Horizon Polls
Late last year the Sunday Star-Times started running polls by Horizon Research. I commented on them in September and again in December. I had concerns over the results they were coming up with. Unlike all the other public parliamentary pollsters, they use an Internet panel for their polling, rather than randomly selected phone numbers.
There is of course no sure fire way to know whether a poll is accurate or not, except when measure against an actual election. The only election they have previously publicly polled is the Auckland Council. Horizon predicted Len Brown would win the Auckland Mayoralty with a 31% margin, and in fact the actual margin was just under 14%.
I deliberately have not blogged again on them, because I think you should not rush to judgement off just one or two polls. No pollster is 100% reliable. Even with a margin of error, that is only to 95% confidence. That means that around 1 in 20 polls will be outside the sampling margin of error.

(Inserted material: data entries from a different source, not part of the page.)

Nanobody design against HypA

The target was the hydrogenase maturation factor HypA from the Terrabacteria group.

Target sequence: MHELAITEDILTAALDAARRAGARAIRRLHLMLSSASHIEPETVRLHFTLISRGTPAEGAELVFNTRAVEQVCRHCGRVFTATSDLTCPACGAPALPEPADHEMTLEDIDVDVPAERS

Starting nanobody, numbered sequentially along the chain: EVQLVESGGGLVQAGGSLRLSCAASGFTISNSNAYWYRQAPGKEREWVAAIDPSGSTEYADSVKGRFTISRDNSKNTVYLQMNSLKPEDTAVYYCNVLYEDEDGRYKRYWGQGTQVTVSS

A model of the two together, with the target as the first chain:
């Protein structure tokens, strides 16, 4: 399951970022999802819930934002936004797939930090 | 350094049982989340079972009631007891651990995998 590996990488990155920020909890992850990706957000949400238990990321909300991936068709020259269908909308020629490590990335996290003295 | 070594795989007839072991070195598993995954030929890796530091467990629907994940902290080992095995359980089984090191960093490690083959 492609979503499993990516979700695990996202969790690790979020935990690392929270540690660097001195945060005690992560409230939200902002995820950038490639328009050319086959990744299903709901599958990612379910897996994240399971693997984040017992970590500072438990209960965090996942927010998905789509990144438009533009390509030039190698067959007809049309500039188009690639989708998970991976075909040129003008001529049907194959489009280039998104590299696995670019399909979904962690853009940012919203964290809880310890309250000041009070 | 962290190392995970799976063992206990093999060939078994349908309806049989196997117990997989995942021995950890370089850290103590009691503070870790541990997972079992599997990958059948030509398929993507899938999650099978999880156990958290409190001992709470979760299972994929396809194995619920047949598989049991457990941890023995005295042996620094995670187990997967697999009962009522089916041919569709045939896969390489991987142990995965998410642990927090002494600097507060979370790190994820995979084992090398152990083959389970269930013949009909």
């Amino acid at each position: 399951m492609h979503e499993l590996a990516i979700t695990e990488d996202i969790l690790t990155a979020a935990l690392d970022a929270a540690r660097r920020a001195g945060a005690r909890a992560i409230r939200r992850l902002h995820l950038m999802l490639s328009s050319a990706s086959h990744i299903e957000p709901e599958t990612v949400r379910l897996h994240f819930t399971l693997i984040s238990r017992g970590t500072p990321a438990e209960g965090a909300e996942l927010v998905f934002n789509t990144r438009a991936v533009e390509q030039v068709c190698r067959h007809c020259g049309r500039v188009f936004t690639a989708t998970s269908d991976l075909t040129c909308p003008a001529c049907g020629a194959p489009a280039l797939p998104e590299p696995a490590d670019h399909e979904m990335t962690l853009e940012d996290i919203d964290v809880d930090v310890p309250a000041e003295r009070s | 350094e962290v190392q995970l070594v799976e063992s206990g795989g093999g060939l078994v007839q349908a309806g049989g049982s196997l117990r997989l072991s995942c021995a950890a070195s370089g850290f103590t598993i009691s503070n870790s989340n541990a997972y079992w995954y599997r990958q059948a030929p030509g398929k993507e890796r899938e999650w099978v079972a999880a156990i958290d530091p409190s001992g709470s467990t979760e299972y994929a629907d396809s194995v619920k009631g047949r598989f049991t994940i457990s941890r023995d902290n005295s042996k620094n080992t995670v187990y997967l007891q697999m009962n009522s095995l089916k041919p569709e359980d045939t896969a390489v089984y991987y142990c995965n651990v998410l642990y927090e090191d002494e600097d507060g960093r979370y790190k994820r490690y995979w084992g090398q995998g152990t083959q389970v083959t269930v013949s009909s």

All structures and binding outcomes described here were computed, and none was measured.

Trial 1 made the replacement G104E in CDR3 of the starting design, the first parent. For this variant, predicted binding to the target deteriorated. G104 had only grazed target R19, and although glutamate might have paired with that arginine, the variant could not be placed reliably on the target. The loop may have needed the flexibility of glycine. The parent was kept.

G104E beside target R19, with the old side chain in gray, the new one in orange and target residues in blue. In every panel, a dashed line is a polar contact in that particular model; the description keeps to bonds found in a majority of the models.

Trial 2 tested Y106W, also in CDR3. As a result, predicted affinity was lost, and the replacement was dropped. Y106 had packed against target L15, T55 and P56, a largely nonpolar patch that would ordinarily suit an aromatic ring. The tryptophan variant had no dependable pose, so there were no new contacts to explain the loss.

The katest Horizon poll is here. They helpfully include their results for the last six months, so I have done a comparison of the results for the Horizon polls with the average of the polls for the four other companies which do public parliamentary polls. They are Colmar Brunton, Reid Research, TV3 and Digipoll. Rob Salmond found that the average of the polls for the four public pollsters was highly accurate at the 2008 election.

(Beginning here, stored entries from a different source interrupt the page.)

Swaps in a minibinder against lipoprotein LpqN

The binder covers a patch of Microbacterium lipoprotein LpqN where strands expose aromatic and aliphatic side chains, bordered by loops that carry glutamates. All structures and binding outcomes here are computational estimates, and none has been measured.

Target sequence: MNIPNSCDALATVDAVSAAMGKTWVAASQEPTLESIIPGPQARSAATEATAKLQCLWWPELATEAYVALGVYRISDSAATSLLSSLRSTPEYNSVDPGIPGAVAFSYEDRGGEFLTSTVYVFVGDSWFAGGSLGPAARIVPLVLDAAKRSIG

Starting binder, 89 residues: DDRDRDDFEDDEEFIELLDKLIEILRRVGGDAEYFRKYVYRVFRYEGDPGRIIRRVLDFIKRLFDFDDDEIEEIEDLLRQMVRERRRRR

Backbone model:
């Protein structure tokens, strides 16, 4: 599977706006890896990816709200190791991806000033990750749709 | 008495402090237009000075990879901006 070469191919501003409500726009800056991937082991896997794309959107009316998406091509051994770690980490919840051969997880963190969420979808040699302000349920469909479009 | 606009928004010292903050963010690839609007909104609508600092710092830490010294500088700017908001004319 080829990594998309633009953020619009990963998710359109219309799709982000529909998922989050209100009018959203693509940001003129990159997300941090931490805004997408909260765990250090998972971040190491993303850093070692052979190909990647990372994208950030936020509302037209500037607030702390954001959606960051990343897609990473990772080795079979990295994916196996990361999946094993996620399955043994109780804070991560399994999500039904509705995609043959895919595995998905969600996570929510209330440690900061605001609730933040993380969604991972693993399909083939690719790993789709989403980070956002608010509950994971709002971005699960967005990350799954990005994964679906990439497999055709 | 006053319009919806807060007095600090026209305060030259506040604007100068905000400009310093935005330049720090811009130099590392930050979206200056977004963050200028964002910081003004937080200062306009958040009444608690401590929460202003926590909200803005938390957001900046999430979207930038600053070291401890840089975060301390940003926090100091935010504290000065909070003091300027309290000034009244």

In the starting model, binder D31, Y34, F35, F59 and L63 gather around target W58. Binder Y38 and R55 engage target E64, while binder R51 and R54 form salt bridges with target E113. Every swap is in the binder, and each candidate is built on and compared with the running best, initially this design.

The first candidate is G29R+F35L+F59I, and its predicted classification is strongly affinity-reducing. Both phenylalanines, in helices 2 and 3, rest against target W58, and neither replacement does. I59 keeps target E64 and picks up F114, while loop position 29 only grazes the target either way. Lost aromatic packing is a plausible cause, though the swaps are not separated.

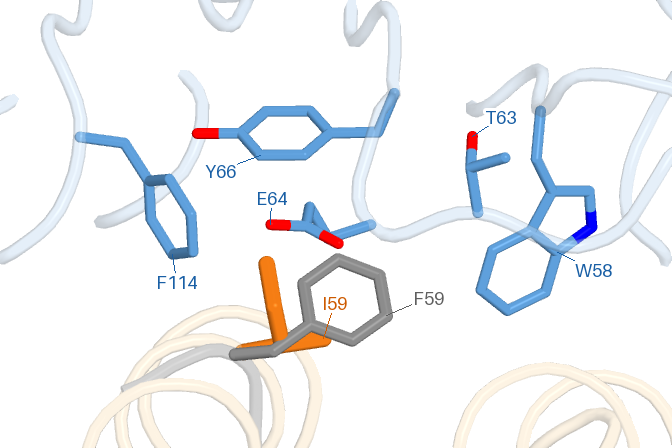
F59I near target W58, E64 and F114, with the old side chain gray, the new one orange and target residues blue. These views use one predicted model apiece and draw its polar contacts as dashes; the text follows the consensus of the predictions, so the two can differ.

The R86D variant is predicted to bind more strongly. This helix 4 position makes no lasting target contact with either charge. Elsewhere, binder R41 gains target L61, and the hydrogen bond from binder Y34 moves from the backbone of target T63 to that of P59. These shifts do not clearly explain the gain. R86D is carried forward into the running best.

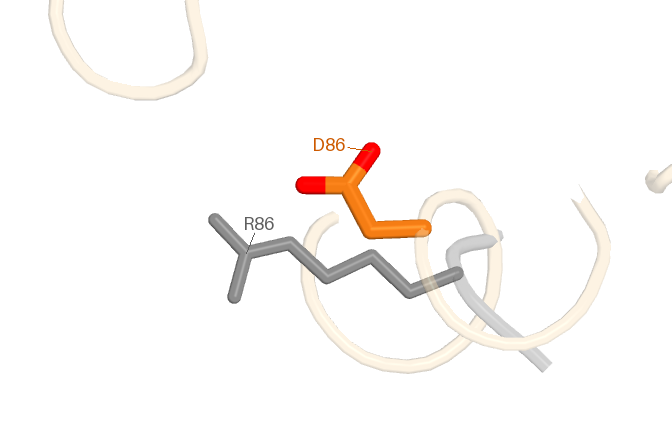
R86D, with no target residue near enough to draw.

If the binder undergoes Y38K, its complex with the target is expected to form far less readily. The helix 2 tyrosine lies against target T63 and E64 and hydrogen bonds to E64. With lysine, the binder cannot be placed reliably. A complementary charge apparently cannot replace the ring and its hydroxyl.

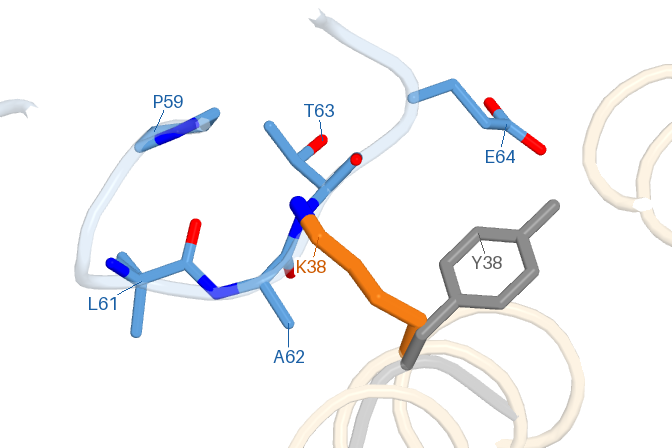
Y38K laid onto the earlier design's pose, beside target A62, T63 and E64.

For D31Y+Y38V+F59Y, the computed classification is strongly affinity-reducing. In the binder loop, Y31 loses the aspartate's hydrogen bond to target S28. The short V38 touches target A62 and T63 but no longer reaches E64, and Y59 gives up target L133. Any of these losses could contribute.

In doing the comparison, I compare percentages of decided voters, as that is what is commonly reported and is comparable to an actual election result.
As one can see the Horizon Poll has National around 10% lower than the average of the four other pollsters. I’ve also included the lowest and highest poll score for National in each month, and Horizon poll tends to have National 5% to 10% below anoy other individual poll.
This is difficult to reconcile. It is possible that Colmar Brunton, Reid Research, Digipoll and Roy Morgan (who have long established track records) are all getting it wrong, and that this brand new company by using Internet Panels is getting it right. But I know where I would put my money.
With Labour, there is less of a gap. They tend to have Labour 2% to 3% lower than the average of the other polls, but pretty close to the lowest scores each for the other polls.
Horizon has had the Greens significantly higher than the average of the other polls for five out of six months. On average by about 3%.
With NZ First, Horizon have had a huge gap, often being more than double the average of the other polls. Around a 5% gap on average which is huge. Also worth pointing out there is a certain self-fulling aspect to polls. The increase in January in the other polls was probably partially due to publicity over them being at 9% in the Horizon poll.
The latest (May 2011) poll has ACT at over 5%. This isn’t as extraordinary as the fact their April 2011 poll had ACT at over 4%. In fact the Horizon poll says ACT gained more support in March and April under Rodney Hide (a 2% gain) than they gained in May under Brash.
I would not be unhapy with ACT at 5%, but to believe ACT are at 5% in May, you need to believe that they were at 4% in April prior to the leadership change.
The discrepancies between the Horizon polls and the other four pollsters are huge. I do not see a way to reconcile them. Now this is not to say Horizon are necessairly wrong. It is possible the other four pollsters are all wrong. Now the average of the other four pollsters got the 2008 election close to spot on, and Horizon were out on the Brown-Banks margin by around 17%. But despite that, it is possible that the other four companies have just fluked their results over the last few years, and only Horizon is applying an accurate methodoogy to their sampling.